**Goal of the exercise:** In the entries that follow, copy exactly each line from the first through the line with "16, 4: 089946951060919650690492998000190629992927932050995710".

───── The input ─────

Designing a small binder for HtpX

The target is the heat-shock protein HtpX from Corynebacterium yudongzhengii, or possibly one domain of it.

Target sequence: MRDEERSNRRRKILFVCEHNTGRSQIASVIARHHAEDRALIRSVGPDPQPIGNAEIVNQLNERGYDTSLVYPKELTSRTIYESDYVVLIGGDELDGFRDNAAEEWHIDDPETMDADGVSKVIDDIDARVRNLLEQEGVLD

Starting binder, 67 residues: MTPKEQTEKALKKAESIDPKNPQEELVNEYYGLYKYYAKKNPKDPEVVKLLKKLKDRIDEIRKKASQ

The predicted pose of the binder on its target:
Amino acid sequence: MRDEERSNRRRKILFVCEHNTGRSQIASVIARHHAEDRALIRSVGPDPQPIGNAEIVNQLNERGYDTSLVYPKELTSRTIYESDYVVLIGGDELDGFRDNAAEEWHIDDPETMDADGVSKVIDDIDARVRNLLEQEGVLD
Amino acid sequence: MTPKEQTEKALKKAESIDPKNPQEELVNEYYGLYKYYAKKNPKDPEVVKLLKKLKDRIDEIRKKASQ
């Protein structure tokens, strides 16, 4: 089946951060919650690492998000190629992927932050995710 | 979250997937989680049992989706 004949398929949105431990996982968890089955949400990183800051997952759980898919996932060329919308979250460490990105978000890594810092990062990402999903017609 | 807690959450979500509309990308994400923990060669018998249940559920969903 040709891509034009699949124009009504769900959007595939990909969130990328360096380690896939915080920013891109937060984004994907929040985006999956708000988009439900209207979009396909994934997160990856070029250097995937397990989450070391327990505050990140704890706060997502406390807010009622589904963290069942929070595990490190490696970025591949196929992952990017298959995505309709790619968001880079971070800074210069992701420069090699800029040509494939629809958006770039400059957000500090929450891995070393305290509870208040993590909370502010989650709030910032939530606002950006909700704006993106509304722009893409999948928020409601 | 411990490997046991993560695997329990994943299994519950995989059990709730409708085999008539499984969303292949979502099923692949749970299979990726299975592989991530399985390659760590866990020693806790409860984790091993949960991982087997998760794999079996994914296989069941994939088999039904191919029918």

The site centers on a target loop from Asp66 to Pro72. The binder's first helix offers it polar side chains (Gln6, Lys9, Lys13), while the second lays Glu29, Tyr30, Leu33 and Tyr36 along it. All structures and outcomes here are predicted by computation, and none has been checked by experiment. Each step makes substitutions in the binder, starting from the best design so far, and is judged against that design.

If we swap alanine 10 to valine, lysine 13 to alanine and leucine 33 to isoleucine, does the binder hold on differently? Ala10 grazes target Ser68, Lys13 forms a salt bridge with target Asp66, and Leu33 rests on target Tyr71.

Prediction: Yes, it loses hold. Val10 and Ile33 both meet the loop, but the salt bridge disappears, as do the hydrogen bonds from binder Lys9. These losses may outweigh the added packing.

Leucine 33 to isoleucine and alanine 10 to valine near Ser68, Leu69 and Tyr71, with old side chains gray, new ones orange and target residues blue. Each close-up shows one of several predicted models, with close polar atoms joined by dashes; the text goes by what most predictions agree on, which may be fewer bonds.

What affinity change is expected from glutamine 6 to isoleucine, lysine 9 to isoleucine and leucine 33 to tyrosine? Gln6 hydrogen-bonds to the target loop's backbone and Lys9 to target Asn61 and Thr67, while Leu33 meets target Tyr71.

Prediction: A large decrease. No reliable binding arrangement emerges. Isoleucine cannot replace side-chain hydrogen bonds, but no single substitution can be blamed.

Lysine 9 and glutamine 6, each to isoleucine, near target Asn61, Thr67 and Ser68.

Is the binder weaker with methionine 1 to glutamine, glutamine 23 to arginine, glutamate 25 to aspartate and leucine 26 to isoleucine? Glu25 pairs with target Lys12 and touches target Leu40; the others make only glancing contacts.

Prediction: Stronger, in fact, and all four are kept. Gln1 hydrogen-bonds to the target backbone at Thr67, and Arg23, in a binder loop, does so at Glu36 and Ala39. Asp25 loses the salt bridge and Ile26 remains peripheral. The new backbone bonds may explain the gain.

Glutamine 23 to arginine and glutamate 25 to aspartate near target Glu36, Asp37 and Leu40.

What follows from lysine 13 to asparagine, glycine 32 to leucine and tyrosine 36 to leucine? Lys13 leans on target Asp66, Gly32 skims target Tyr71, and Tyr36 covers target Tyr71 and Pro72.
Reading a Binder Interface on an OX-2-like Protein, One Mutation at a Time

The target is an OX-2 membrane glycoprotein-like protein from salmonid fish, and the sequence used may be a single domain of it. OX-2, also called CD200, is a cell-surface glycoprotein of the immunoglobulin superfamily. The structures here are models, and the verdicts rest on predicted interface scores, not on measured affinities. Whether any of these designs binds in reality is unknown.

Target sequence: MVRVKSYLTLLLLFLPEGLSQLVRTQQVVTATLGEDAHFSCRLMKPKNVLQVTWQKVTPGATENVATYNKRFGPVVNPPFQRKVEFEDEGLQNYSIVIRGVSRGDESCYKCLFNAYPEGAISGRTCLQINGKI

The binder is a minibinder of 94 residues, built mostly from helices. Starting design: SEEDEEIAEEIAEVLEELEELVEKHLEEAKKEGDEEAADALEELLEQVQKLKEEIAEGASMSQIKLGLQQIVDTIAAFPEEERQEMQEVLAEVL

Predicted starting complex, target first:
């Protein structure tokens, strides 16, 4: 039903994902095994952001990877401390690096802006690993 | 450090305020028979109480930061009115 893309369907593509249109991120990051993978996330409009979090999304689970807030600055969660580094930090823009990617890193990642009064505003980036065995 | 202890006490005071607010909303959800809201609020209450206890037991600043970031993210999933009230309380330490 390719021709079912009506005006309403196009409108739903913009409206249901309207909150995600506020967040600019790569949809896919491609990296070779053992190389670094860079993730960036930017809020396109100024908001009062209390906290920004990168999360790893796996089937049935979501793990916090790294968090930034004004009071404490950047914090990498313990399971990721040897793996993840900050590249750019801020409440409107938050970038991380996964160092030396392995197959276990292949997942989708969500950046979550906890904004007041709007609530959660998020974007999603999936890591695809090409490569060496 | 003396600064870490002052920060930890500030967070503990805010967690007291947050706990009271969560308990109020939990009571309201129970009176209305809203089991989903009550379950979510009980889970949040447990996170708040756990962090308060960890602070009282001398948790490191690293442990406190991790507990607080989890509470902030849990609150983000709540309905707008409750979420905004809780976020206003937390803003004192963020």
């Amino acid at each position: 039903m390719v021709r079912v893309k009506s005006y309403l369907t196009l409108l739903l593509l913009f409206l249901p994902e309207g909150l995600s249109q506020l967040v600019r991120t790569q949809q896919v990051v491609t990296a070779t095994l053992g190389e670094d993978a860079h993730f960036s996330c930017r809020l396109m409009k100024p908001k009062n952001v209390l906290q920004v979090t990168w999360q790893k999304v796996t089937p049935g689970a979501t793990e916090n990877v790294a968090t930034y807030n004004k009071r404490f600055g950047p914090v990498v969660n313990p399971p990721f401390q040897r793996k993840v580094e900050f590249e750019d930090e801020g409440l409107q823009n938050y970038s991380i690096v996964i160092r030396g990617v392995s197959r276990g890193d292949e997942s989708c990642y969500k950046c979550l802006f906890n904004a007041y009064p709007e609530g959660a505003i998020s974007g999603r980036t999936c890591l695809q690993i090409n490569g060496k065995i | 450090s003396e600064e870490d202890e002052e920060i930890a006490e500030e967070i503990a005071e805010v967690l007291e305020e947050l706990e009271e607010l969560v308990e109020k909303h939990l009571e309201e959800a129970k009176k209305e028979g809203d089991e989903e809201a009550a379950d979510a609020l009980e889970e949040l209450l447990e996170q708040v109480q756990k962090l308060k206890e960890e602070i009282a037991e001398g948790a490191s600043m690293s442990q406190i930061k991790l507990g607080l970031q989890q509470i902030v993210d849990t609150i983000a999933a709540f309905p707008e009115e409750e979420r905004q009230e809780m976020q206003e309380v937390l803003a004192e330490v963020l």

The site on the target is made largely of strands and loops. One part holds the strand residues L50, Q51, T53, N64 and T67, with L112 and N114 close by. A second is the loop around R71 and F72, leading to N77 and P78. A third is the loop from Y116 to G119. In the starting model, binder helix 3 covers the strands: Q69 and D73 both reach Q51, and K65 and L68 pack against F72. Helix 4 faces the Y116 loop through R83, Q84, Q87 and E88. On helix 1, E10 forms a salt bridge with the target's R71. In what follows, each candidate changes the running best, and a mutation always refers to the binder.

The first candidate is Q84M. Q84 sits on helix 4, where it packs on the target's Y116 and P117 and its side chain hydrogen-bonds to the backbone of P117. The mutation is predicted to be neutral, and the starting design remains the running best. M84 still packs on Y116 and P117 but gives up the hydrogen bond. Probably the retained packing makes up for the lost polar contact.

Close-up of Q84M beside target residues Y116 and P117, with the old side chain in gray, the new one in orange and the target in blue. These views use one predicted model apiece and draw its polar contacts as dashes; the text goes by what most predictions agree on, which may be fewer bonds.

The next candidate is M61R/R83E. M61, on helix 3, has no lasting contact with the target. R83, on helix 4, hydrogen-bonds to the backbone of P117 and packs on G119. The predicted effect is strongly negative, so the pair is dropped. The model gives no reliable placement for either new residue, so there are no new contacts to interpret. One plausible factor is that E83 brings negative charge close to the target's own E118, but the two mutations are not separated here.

─────

**Result of the exercise:**
Designing a small binder for HtpX

The target is the heat-shock protein HtpX from Corynebacterium yudongzhengii, or possibly one domain of it.

Target sequence: MRDEERSNRRRKILFVCEHNTGRSQIASVIARHHAEDRALIRSVGPDPQPIGNAEIVNQLNERGYDTSLVYPKELTSRTIYESDYVVLIGGDELDGFRDNAAEEWHIDDPETMDADGVSKVIDDIDARVRNLLEQEGVLD

Starting binder, 67 residues: MTPKEQTEKALKKAESIDPKNPQEELVNEYYGLYKYYAKKNPKDPEVVKLLKKLKDRIDEIRKKASQ

The predicted pose of the binder on its target:
Amino acid sequence: MRDEERSNRRRKILFVCEHNTGRSQIASVIARHHAEDRALIRSVGPDPQPIGNAEIVNQLNERGYDTSLVYPKELTSRTIYESDYVVLIGGDELDGFRDNAAEEWHIDDPETMDADGVSKVIDDIDARVRNLLEQEGVLD
Amino acid sequence: MTPKEQTEKALKKAESIDPKNPQEELVNEYYGLYKYYAKKNPKDPEVVKLLKKLKDRIDEIRKKASQ
């Protein structure tokens, strides 16, 4: 089946951060919650690492998000190629992927932050995710 | 979250997937989680049992989706 004949398929949105431990996982968890089955949400990183800051997952759980898919996932060329919308979250460490990105978000890594810092990062990402999903017609 | 807690959450979500509309990308994400923990060669018998249940559920969903 040709891509034009699949124009009504769900959007595939990909969130990328360096380690896939915080920013891109937060984004994907929040985006999956708000988009439900209207979009396909994934997160990856070029250097995937397990989450070391327990505050990140704890706060997502406390807010009622589904963290069942929070595990490190490696970025591949196929992952990017298959995505309709790619968001880079971070800074210069992701420069090699800029040509494939629809958006770039400059957000500090929450891995070393305290509870208040993590909370502010989650709030910032939530606002950006909700704006993106509304722009893409999948928020409601 | 411990490997046991993560695997329990994943299994519950995989059990709730409708085999008539499984969303292949979502099923692949749970299979990726299975592989991530399985390659760590866990020693806790409860984790091993949960991982087997998760794999079996994914296989069941994939088999039904191919029918």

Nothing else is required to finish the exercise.